Las tendencias monetarias de la zona del euro reflejan una expansión de la estabilidad económica


El agregado monetario M1 real (billetes y monedas en circulación más depósitos a un día de los hogares y empresas no financieras dividido entre los precios al consumo, ajustado por factores estacionales) de las compañías no financieras de la zona del euro —el mejor indicador de la economía, cuya trayectoria ha sido intachable durante los últimos años— sigue reflejando unas perspectivas de crecimiento moderadamente positivas. Las tendencias por países reflejan una evolución económica similar tanto en los países del núcleo como de la periferia europea. 

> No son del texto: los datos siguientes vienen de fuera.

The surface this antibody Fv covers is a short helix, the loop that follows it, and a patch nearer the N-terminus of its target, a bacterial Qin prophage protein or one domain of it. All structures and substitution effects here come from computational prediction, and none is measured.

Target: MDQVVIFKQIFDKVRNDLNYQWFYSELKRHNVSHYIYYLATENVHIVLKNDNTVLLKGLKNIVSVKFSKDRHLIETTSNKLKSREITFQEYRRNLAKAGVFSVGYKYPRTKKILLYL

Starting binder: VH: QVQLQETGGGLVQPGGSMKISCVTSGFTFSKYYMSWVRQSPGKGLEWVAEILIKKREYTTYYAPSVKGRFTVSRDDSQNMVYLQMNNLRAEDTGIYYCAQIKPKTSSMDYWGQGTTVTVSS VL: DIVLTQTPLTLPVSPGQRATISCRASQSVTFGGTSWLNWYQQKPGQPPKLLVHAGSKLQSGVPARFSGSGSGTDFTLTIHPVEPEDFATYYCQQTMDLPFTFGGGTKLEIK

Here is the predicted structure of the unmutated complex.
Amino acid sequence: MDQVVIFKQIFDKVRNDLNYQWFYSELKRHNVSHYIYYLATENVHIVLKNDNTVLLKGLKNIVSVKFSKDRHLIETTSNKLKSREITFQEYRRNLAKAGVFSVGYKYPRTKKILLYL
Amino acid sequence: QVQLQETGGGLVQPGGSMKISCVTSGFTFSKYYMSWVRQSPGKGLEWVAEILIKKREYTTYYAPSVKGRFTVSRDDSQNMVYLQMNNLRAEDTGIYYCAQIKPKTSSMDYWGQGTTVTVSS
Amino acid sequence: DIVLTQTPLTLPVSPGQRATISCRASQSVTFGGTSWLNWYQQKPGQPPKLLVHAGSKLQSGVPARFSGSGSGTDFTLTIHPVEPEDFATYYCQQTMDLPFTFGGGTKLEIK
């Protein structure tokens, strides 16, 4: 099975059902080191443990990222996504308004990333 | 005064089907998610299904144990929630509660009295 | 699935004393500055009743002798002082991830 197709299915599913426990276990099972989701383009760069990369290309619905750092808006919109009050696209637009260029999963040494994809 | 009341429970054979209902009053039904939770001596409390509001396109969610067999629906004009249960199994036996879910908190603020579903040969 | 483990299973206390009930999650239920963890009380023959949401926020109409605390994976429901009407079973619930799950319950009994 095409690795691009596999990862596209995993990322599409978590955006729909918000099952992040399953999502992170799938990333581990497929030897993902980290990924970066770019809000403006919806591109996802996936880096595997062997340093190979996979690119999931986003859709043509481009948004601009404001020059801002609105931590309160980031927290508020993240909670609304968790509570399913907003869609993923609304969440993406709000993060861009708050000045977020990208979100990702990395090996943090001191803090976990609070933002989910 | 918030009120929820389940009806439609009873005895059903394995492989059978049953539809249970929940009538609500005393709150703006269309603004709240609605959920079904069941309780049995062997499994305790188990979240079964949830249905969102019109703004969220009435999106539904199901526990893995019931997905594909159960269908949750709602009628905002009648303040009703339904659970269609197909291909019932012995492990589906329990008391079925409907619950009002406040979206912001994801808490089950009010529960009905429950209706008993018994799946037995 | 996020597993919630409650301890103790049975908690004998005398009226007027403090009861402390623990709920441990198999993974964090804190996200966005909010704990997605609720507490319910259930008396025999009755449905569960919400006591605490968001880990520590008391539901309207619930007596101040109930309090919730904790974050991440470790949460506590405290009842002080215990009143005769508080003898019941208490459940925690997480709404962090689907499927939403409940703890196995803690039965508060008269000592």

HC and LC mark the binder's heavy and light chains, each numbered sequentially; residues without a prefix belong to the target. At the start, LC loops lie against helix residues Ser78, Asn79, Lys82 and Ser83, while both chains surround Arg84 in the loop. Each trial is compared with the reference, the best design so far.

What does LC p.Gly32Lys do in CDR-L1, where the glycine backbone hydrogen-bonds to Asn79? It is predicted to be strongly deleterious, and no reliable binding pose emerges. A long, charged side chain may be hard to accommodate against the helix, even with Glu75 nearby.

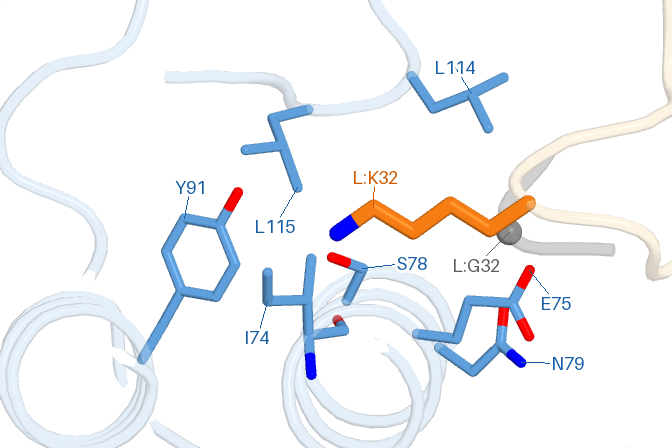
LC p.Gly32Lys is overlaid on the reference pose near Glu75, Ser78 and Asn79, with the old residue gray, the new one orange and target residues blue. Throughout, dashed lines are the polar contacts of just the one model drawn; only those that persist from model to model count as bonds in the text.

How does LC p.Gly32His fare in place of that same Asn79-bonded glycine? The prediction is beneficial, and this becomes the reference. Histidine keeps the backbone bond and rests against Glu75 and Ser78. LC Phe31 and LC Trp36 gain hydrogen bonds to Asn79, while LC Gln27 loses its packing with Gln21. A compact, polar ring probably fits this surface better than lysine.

Este indicador experimentó una subida del 3,3% en los seis meses anteriores a febrero (un 6,7% anualizado). Por lo general, el crecimiento ha sido estable durante los últimos meses y actualmente se encuentra en un nivel superior a su media histórica. La variación semestral pasó a ser negativa antes de las recesiones de 2008 y 2011, mientras que antes de las recuperaciones de 2009 y 2013 se situó en terreno positivo (véase el primer gráfico). Las tendencias actuales son coherentes con la expansión del PIB, que crecerá un 2% anualizado a finales de 2014. 

El BCE publica datos por países sobre depósitos a un día (las cifras por países abarcan todos los sectores, tanto las empresas financieras como las no financieras), algo que condiciona los cambios del agregado monetario M1. El crecimiento semestral de los depósitos reales tanto en los países del núcleo europeo como en los periféricos ha sido muy similar recientemente, reflejando así una convergencia económica. La expansión de los países periféricos fue inferior a la de los países del núcleo europeo en cada mes del periodo comprendido entre septiembre de 2008 y octubre de 2013. 

Las divergencias entre los países también se han reducido, dado que el crecimiento real de los depósitos ha sido prácticamente idéntico en España, Alemania y Francia, y tan sólo ligeramente inferior en los Países Bajos e Italia. 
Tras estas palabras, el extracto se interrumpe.